Information START
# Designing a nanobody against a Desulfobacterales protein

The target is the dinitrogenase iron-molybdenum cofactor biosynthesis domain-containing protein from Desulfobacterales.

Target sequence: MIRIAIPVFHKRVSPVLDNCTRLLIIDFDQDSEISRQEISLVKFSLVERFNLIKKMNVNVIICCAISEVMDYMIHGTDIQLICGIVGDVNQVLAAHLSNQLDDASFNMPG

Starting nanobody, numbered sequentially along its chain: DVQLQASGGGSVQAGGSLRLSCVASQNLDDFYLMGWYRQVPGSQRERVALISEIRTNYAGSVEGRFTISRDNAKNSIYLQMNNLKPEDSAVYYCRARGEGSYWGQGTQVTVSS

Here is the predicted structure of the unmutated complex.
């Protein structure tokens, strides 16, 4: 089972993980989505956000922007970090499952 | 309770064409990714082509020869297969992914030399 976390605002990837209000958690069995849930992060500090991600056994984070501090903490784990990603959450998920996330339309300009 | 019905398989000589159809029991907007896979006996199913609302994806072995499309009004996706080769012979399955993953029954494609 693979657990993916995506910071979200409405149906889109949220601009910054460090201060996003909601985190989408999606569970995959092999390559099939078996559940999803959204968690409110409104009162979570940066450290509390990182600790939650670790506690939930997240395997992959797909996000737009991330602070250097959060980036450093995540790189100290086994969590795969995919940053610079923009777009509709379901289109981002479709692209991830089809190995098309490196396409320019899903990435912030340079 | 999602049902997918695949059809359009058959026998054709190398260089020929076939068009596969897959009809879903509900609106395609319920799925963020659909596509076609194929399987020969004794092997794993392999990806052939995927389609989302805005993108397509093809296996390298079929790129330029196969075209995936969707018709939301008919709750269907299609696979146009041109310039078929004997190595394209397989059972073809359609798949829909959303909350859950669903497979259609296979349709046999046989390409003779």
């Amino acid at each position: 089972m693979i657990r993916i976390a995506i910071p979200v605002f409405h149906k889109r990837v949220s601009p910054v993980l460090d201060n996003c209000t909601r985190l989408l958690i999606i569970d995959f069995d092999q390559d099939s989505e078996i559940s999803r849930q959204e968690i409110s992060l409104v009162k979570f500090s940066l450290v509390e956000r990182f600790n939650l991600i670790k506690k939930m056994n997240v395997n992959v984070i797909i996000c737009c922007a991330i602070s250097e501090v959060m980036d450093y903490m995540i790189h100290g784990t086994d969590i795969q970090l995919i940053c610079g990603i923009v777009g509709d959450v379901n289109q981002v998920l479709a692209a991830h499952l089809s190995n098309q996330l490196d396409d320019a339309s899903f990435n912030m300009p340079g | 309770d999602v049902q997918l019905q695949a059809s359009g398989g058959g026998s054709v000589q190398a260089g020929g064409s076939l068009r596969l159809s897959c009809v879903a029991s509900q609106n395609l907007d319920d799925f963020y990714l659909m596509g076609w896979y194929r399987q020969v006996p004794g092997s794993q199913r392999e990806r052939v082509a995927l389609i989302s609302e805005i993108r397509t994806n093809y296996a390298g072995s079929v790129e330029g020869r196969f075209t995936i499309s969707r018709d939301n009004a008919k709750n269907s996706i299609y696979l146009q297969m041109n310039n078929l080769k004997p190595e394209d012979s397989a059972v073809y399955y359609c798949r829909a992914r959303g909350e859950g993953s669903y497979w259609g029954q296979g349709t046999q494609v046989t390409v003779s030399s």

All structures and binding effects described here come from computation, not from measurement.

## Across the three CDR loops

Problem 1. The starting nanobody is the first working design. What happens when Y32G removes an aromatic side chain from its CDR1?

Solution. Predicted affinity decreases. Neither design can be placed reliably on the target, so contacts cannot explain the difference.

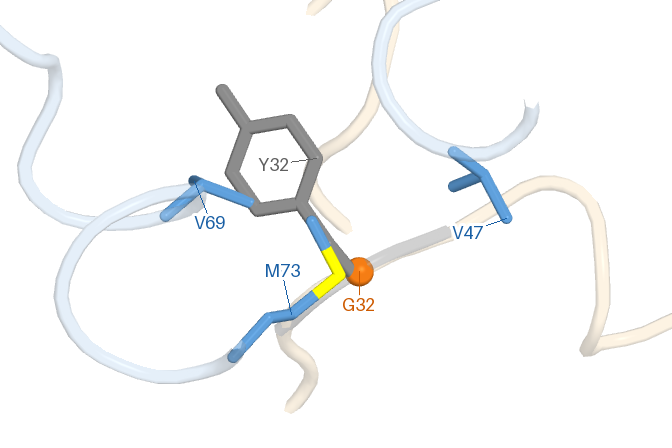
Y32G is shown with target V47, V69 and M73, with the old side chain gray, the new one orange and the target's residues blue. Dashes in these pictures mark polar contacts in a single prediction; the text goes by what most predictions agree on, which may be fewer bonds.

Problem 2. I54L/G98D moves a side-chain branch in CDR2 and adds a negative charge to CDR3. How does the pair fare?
Information END
Pictures do not belong in the copy. Reproduce the rest of the data exactly.

**Completed exercise**
# Designing a nanobody against a Desulfobacterales protein

The target is the dinitrogenase iron-molybdenum cofactor biosynthesis domain-containing protein from Desulfobacterales.

Target sequence: MIRIAIPVFHKRVSPVLDNCTRLLIIDFDQDSEISRQEISLVKFSLVERFNLIKKMNVNVIICCAISEVMDYMIHGTDIQLICGIVGDVNQVLAAHLSNQLDDASFNMPG

Starting nanobody, numbered sequentially along its chain: DVQLQASGGGSVQAGGSLRLSCVASQNLDDFYLMGWYRQVPGSQRERVALISEIRTNYAGSVEGRFTISRDNAKNSIYLQMNNLKPEDSAVYYCRARGEGSYWGQGTQVTVSS

Here is the predicted structure of the unmutated complex.
């Protein structure tokens, strides 16, 4: 089972993980989505956000922007970090499952 | 309770064409990714082509020869297969992914030399 976390605002990837209000958690069995849930992060500090991600056994984070501090903490784990990603959450998920996330339309300009 | 019905398989000589159809029991907007896979006996199913609302994806072995499309009004996706080769012979399955993953029954494609 693979657990993916995506910071979200409405149906889109949220601009910054460090201060996003909601985190989408999606569970995959092999390559099939078996559940999803959204968690409110409104009162979570940066450290509390990182600790939650670790506690939930997240395997992959797909996000737009991330602070250097959060980036450093995540790189100290086994969590795969995919940053610079923009777009509709379901289109981002479709692209991830089809190995098309490196396409320019899903990435912030340079 | 999602049902997918695949059809359009058959026998054709190398260089020929076939068009596969897959009809879903509900609106395609319920799925963020659909596509076609194929399987020969004794092997794993392999990806052939995927389609989302805005993108397509093809296996390298079929790129330029196969075209995936969707018709939301008919709750269907299609696979146009041109310039078929004997190595394209397989059972073809359609798949829909959303909350859950669903497979259609296979349709046999046989390409003779």
């Amino acid at each position: 089972m693979i657990r993916i976390a995506i910071p979200v605002f409405h149906k889109r990837v949220s601009p910054v993980l460090d201060n996003c209000t909601r985190l989408l958690i999606i569970d995959f069995d092999q390559d099939s989505e078996i559940s999803r849930q959204e968690i409110s992060l409104v009162k979570f500090s940066l450290v509390e956000r990182f600790n939650l991600i670790k506690k939930m056994n997240v395997n992959v984070i797909i996000c737009c922007a991330i602070s250097e501090v959060m980036d450093y903490m995540i790189h100290g784990t086994d969590i795969q970090l995919i940053c610079g990603i923009v777009g509709d959450v379901n289109q981002v998920l479709a692209a991830h499952l089809s190995n098309q996330l490196d396409d320019a339309s899903f990435n912030m300009p340079g | 309770d999602v049902q997918l019905q695949a059809s359009g398989g058959g026998s054709v000589q190398a260089g020929g064409s076939l068009r596969l159809s897959c009809v879903a029991s509900q609106n395609l907007d319920d799925f963020y990714l659909m596509g076609w896979y194929r399987q020969v006996p004794g092997s794993q199913r392999e990806r052939v082509a995927l389609i989302s609302e805005i993108r397509t994806n093809y296996a390298g072995s079929v790129e330029g020869r196969f075209t995936i499309s969707r018709d939301n009004a008919k709750n269907s996706i299609y696979l146009q297969m041109n310039n078929l080769k004997p190595e394209d012979s397989a059972v073809y399955y359609c798949r829909a992914r959303g909350e859950g993953s669903y497979w259609g029954q296979g349709t046999q494609v046989t390409v003779s030399s």

All structures and binding effects described here come from computation, not from measurement.

## Across the three CDR loops

Problem 1. The starting nanobody is the first working design. What happens when Y32G removes an aromatic side chain from its CDR1?

Solution. Predicted affinity decreases. Neither design can be placed reliably on the target, so contacts cannot explain the difference.

Y32G is shown with target V47, V69 and M73, with the old side chain gray, the new one orange and the target's residues blue. Dashes in these pictures mark polar contacts in a single prediction; the text goes by what most predictions agree on, which may be fewer bonds.

Problem 2. I54L/G98D moves a side-chain branch in CDR2 and adds a negative charge to CDR3. How does the pair fare?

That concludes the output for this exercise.